To update the record in the DB you can do the following:
await user.update({
name: 'John Smith Jr.'
});
and to delete it you can do:
await user.delete();
In usage, using the Xata TypeScript SDK is similar to using a Typescript ORM, for example, Prisma. It is generally easy to port applications that use Xata to Prisma and the other way around, because while not 100% compatible, the two are fairly similar.
Under the hood, however, the Xata SDK is implemented a bit differently and makes use of recent TypeScript additions to generate the types at run-time.
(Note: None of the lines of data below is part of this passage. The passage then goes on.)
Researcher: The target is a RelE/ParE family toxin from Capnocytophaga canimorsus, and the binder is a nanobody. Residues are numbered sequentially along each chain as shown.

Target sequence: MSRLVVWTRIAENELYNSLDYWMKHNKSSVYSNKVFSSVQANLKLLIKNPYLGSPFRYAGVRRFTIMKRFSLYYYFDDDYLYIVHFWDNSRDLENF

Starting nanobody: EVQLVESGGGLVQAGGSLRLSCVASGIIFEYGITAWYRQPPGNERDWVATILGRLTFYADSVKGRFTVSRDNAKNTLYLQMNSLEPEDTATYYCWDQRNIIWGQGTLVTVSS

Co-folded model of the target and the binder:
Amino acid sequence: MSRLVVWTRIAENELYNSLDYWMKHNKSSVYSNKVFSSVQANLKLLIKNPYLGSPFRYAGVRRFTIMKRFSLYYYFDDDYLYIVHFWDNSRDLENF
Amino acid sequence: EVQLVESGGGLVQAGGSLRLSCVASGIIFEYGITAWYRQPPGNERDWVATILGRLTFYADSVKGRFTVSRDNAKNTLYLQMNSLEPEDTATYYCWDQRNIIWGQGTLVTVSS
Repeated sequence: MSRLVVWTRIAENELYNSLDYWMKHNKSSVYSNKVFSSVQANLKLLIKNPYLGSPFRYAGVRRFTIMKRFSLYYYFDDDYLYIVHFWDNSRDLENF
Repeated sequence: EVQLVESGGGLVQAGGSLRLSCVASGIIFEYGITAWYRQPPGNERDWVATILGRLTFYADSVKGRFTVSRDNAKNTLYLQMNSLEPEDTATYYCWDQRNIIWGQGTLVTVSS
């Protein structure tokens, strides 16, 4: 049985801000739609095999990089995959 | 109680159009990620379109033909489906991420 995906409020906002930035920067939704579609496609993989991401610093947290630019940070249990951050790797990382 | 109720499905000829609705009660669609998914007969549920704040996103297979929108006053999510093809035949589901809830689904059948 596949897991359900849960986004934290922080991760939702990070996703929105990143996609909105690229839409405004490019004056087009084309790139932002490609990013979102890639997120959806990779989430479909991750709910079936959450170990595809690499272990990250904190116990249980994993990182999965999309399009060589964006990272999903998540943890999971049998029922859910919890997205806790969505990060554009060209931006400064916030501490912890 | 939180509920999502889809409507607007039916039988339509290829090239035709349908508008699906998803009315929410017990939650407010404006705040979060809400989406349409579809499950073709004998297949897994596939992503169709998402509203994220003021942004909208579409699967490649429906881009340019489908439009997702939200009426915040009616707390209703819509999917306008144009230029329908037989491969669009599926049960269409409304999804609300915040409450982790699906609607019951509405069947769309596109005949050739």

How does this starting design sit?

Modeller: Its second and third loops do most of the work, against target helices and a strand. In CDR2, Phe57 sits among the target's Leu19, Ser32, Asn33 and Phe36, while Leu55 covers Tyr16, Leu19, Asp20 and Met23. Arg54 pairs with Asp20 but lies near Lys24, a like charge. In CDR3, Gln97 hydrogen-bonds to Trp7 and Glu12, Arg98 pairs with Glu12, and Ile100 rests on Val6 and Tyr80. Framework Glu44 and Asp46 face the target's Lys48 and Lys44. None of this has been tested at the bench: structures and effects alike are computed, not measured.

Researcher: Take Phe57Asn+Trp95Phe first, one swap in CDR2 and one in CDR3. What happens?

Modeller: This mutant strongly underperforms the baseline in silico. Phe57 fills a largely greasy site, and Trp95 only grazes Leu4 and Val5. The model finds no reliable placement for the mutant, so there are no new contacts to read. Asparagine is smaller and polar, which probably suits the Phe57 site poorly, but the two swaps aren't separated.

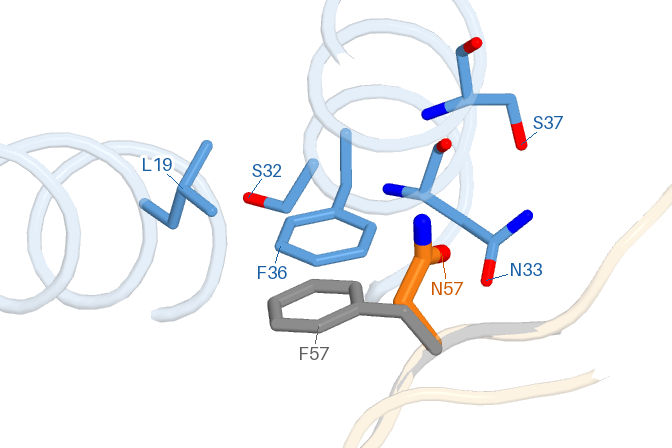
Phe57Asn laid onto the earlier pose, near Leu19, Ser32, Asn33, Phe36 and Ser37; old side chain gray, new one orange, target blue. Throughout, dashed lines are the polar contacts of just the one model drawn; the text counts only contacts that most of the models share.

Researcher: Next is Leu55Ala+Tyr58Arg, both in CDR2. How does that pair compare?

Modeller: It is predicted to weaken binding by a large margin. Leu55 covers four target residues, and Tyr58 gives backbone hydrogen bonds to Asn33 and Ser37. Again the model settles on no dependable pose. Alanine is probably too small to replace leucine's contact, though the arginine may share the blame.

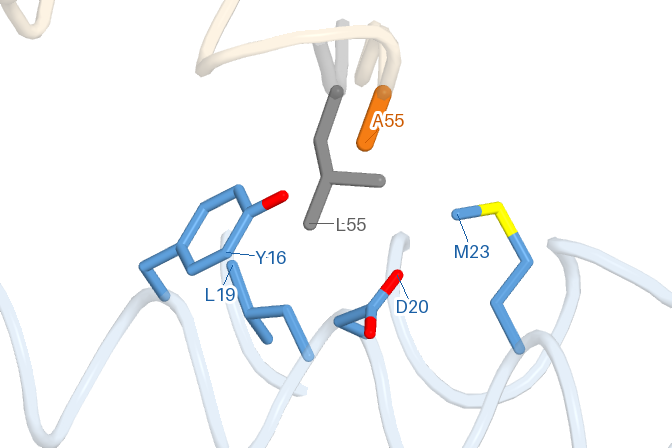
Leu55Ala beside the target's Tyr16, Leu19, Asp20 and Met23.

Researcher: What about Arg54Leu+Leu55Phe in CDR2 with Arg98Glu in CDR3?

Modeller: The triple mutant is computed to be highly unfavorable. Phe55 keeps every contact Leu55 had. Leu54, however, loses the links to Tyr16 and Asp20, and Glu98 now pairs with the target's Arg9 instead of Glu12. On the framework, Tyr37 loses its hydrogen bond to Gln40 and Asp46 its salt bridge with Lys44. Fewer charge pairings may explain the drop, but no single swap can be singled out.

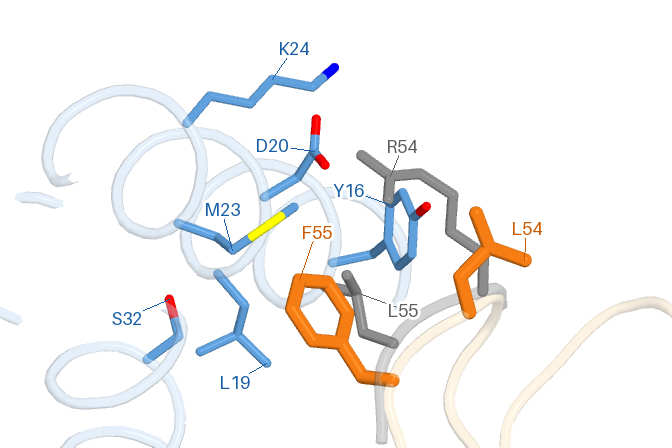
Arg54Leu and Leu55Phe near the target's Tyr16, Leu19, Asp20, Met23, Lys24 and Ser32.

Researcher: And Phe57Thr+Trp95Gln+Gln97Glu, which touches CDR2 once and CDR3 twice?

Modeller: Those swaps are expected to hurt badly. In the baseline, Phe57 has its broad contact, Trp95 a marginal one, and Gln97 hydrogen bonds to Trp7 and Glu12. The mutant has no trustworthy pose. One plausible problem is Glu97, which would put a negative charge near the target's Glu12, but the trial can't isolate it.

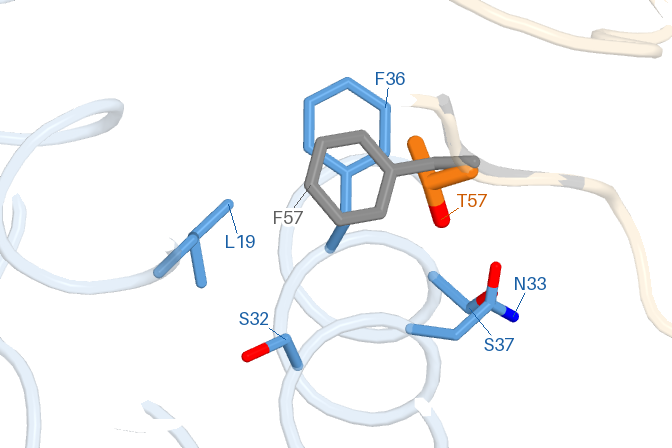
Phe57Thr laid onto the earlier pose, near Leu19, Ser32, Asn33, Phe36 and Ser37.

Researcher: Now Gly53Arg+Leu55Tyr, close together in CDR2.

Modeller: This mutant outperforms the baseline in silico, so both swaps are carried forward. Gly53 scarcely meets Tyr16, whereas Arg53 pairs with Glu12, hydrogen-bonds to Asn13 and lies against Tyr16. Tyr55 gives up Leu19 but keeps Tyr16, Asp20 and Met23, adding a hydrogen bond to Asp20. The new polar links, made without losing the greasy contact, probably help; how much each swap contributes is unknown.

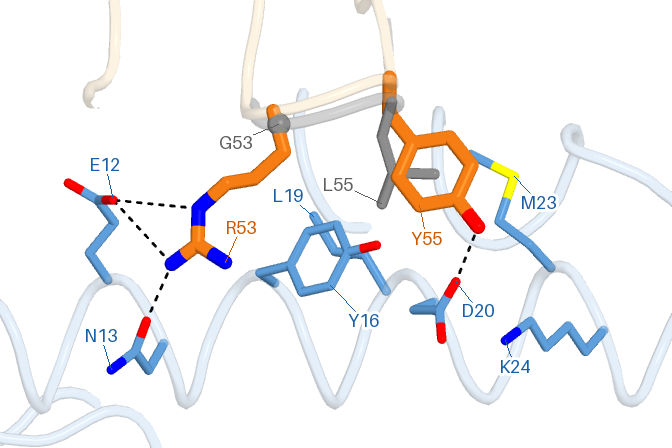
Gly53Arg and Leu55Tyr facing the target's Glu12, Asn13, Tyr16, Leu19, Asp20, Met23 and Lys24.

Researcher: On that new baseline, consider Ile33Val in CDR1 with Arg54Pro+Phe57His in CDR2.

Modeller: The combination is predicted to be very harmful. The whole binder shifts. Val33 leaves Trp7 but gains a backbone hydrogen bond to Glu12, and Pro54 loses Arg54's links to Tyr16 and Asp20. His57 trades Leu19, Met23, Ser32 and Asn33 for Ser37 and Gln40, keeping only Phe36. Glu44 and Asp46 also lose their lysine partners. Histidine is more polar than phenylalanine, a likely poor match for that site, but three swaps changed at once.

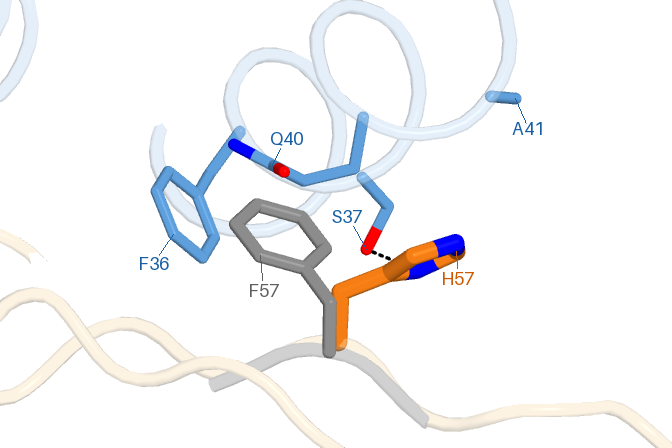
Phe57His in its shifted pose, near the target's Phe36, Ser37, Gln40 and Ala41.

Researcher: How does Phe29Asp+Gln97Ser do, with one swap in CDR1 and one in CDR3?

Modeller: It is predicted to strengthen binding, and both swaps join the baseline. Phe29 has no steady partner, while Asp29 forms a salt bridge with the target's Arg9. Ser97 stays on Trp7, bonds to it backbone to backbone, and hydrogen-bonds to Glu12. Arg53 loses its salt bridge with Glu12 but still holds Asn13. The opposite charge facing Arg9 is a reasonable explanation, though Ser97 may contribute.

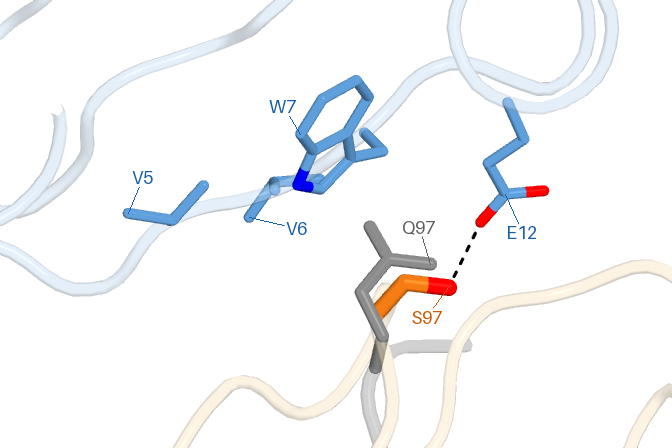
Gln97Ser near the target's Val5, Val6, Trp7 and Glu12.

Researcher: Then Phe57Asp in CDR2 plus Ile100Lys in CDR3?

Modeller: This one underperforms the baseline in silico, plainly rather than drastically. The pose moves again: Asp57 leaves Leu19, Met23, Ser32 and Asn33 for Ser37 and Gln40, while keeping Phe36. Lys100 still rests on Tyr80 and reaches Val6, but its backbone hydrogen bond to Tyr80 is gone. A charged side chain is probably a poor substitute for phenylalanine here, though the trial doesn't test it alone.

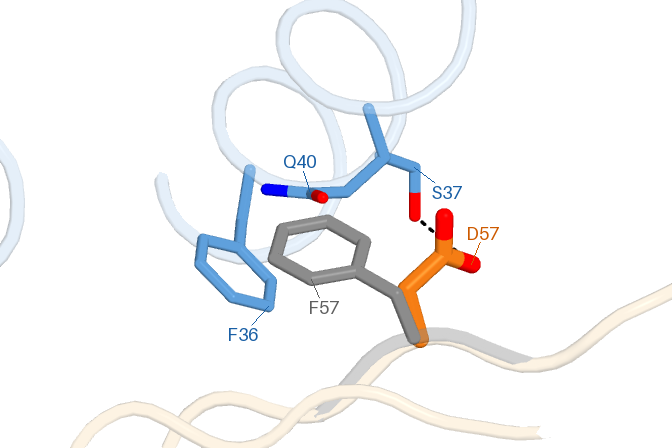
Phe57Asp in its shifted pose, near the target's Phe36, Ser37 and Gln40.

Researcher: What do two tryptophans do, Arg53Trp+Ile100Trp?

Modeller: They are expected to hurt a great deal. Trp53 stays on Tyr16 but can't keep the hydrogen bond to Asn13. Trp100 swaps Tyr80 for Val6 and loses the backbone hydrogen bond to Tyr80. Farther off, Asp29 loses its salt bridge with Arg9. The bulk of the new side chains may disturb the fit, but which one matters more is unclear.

It also has a somewhat simpler problem to solve, because it only needs to talk with the Xata API, not generate SQL. The result of this is that the Xata SDK is very lightweight and has zero dependencies, so it can be used in many JavaScript runtimes including Node.js, Cloudflare Workers, Deno, Electron, etc.
Xata is committed to protecting the security and ensuring the availability of user data. To do so, we implement appropriate technical measures and internal organization policies to protect from unauthorized access, data leak or loss.
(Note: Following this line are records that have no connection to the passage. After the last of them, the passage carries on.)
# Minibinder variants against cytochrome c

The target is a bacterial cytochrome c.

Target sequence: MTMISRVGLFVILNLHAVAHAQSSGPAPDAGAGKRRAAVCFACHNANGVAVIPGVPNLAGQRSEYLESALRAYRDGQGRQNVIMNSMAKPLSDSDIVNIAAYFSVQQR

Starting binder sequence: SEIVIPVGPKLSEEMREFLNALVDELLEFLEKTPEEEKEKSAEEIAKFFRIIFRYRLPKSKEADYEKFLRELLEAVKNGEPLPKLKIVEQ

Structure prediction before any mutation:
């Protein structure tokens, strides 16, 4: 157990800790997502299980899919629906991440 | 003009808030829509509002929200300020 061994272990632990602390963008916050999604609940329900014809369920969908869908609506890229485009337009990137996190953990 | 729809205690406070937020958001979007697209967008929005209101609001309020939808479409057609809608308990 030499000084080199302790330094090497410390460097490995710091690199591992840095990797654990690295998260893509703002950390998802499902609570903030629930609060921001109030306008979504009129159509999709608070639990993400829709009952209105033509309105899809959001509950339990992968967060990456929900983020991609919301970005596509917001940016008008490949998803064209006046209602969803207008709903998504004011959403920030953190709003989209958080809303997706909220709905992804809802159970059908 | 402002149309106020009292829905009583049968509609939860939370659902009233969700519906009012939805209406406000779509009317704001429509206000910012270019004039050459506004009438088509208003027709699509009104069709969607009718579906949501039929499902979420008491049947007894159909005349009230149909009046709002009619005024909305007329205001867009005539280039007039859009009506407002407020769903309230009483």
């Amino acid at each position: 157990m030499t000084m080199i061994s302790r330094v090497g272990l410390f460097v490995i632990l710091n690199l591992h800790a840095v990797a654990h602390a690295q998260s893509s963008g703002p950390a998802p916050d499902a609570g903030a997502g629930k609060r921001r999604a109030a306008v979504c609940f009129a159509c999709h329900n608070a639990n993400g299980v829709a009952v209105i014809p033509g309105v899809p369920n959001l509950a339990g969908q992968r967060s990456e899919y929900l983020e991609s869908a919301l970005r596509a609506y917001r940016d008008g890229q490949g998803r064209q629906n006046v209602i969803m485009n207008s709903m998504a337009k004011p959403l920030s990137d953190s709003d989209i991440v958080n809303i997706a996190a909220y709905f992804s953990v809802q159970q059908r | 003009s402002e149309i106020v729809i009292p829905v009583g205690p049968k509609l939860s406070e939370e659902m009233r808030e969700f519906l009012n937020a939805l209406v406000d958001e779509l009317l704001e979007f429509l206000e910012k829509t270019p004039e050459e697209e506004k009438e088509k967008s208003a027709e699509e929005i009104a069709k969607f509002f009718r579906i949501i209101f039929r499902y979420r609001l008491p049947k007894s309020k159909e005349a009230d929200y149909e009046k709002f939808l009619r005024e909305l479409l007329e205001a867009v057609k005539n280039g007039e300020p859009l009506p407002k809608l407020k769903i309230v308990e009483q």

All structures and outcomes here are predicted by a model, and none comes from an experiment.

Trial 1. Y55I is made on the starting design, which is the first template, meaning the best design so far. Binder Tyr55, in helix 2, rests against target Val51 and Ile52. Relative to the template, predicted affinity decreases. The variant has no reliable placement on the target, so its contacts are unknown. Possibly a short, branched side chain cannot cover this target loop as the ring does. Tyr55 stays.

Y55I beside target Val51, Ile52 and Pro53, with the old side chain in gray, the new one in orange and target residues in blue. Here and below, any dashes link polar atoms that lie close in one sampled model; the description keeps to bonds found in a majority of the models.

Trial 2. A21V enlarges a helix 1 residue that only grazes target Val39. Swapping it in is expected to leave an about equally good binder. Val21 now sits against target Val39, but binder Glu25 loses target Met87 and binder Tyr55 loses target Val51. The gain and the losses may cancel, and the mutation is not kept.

As part of our commitment to securing data access and storage, Xata encrypts user data content:
- during network transit with Transport Layer Security
- at rest with storage encryption provided by our underlying infrastructure providers
The same level of security standard applies to internal backups, logs and traces which do not expose plain text data content to third parties.
For disaster recovery and change control purposes, Xata performs frequent backups of user data which is retained only as required and while it continues to have a legitimate purpose for delivering our services to the user.
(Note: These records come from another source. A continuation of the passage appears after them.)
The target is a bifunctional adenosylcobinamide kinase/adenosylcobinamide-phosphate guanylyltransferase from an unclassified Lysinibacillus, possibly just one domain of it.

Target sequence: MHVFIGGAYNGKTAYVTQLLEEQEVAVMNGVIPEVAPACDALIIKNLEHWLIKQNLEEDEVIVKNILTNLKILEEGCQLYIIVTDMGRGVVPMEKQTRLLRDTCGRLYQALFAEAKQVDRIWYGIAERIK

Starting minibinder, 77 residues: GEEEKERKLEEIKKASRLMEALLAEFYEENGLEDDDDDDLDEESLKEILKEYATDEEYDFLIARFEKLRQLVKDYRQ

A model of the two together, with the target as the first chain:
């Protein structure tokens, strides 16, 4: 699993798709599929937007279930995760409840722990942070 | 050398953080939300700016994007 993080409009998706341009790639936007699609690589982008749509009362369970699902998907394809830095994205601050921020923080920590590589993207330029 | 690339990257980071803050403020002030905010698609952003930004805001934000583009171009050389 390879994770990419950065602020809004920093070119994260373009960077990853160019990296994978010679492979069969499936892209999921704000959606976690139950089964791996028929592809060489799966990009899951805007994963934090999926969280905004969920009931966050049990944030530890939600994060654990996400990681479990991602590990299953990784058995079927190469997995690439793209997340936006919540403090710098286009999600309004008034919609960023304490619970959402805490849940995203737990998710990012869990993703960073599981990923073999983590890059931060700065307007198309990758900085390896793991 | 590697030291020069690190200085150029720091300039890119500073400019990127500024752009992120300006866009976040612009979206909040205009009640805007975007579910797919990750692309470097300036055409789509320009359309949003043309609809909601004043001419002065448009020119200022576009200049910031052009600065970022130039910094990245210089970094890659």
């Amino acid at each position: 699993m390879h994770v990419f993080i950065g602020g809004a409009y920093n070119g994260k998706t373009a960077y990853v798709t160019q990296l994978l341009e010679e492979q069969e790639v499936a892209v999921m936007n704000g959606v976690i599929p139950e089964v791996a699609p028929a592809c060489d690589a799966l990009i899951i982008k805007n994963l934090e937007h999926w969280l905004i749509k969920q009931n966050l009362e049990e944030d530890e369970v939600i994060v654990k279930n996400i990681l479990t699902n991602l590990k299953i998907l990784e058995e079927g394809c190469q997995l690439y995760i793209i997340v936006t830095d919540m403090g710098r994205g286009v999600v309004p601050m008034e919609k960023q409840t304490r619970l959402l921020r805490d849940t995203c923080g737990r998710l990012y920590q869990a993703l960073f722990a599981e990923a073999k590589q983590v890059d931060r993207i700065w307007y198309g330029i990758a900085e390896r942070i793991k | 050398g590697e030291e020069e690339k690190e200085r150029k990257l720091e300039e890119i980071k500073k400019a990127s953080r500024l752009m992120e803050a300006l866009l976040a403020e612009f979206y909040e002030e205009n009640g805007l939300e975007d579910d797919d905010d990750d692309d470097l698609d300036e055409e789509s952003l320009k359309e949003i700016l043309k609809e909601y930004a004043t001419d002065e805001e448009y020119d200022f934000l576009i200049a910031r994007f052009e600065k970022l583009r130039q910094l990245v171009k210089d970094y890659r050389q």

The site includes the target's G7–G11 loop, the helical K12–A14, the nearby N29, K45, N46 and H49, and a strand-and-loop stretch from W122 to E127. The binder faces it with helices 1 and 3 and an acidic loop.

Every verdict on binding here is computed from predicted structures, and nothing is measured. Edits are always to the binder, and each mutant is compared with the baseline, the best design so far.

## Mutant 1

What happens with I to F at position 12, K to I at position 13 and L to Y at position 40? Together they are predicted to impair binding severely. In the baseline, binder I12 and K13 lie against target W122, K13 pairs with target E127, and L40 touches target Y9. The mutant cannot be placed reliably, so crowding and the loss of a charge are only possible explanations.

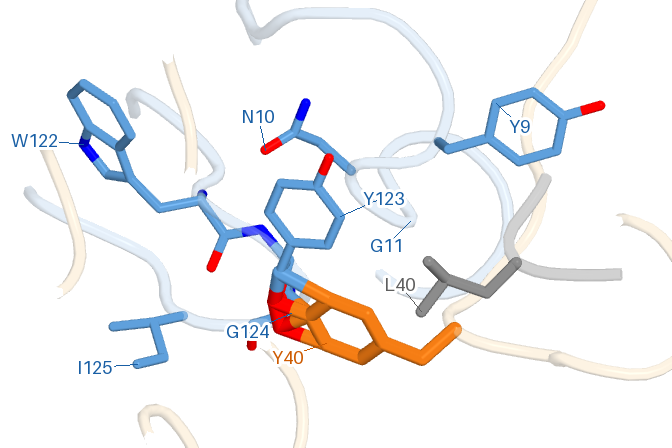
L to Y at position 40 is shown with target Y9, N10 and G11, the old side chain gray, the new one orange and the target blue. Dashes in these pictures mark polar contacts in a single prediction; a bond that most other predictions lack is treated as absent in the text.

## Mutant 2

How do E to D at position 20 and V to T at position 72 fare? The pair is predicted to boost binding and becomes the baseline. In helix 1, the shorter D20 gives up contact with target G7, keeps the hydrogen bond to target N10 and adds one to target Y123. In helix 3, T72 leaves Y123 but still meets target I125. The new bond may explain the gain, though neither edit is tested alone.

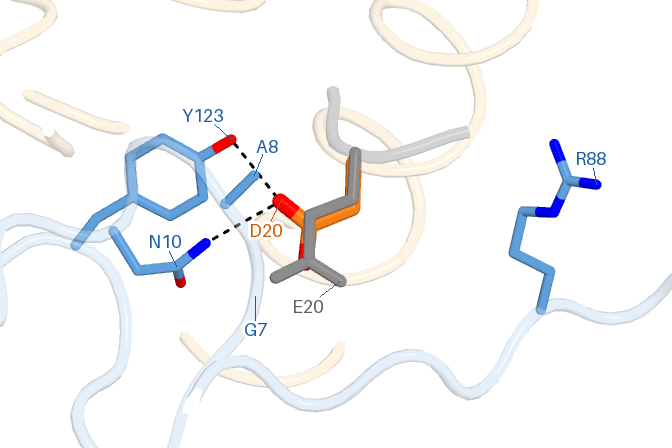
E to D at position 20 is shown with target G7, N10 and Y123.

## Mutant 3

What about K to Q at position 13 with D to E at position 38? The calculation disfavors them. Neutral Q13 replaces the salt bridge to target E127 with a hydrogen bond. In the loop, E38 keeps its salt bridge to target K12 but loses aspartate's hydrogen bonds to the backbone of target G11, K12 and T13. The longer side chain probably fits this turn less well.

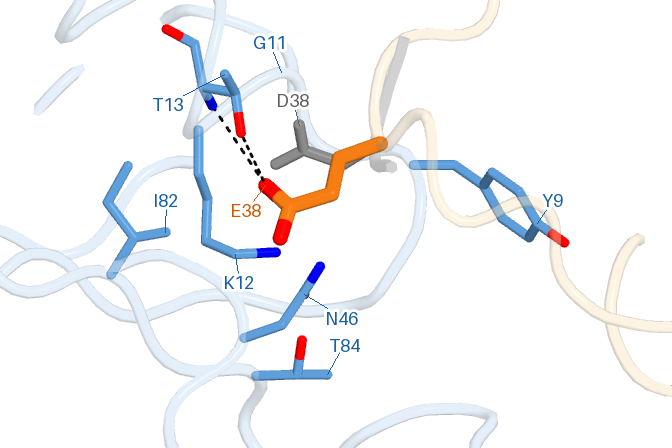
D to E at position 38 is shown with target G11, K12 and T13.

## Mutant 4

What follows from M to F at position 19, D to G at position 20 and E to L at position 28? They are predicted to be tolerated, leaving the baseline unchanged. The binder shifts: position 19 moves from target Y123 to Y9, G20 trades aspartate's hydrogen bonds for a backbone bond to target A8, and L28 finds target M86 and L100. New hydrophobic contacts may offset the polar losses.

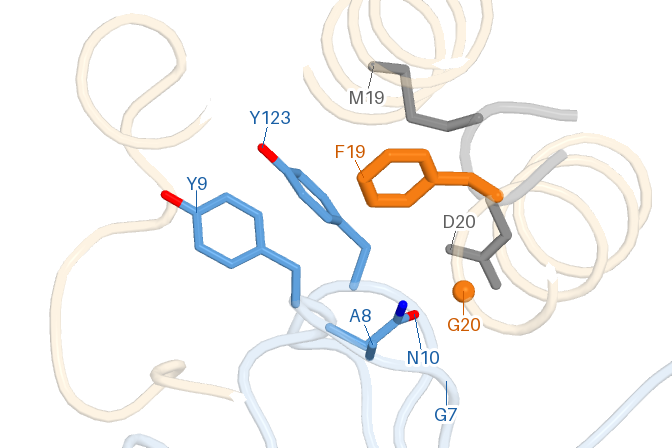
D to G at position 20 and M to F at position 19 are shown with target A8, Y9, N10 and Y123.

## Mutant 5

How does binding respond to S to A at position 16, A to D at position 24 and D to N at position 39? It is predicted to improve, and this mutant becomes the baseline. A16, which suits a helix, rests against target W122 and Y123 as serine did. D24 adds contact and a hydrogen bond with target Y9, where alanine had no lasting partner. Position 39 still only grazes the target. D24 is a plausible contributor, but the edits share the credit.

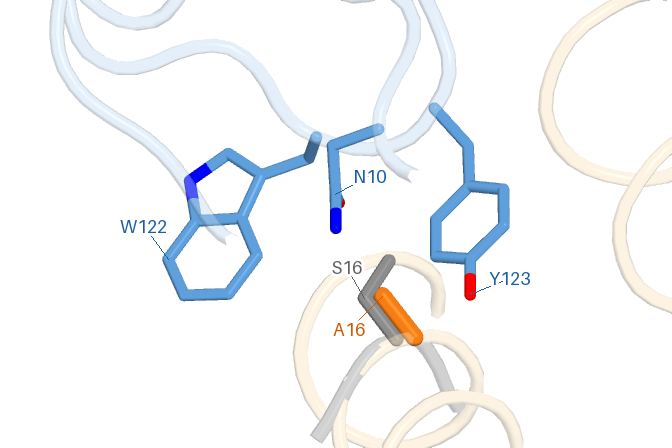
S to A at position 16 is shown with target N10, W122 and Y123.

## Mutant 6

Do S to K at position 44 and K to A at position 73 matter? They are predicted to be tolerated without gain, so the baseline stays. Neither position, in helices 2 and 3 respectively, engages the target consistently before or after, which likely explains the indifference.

At Xata we are taking hard data problems, solve them using the industry's best practices, and then offer them to you in the most easy-to-use way possible.
Zero-downtime migrations are an example of this: difficult under the hood, but a familiar-looking pull request with a diff in our UI. Change Data Capture is another example: generally difficult to get right, but inside Xata your data is simply replicated to the search engine, with zero configuration.
Our design principles are:
- Use proven technology, best-in-class for a particular data problem. This is the reason we use PostgreSQL for the main data store and Elasticsearch for search and analytics. For edge functions, we rely on Cloudflare Workers, which has a wide and reliable network. Because we use proven technology, the resulting service is reliable and your data is safe.
- Build for vertical integration for a smooth developer experience. Besides the backend service, we put a lot of effort into our admin UI and SDKs in multiple languages. They work together without any friction.
- Cloud-only and serverless. Operating and monitoring databases is hard, especially when dealing with multiple of them. We are taking as much load off your shoulders as we can. This includes high availability, maintaining replicas, global distributions, etc. This blog post goes into detail on what we mean when we talk about serverless databases.
- Make the complex simple. We’re leveraging things like the UI, rich data types, and high-level SDK in order to to make Xata the easiest database to use. At the same time, we’re not sacrificing power, and our functionality goes deep in aspects like search and analytics.
Xata is a relatively new service and we have a lot of ideas for improving it. For example, we plan to add more data stores and more ways to take advantage of the existing data stores. But you can expect us to follow the principles above.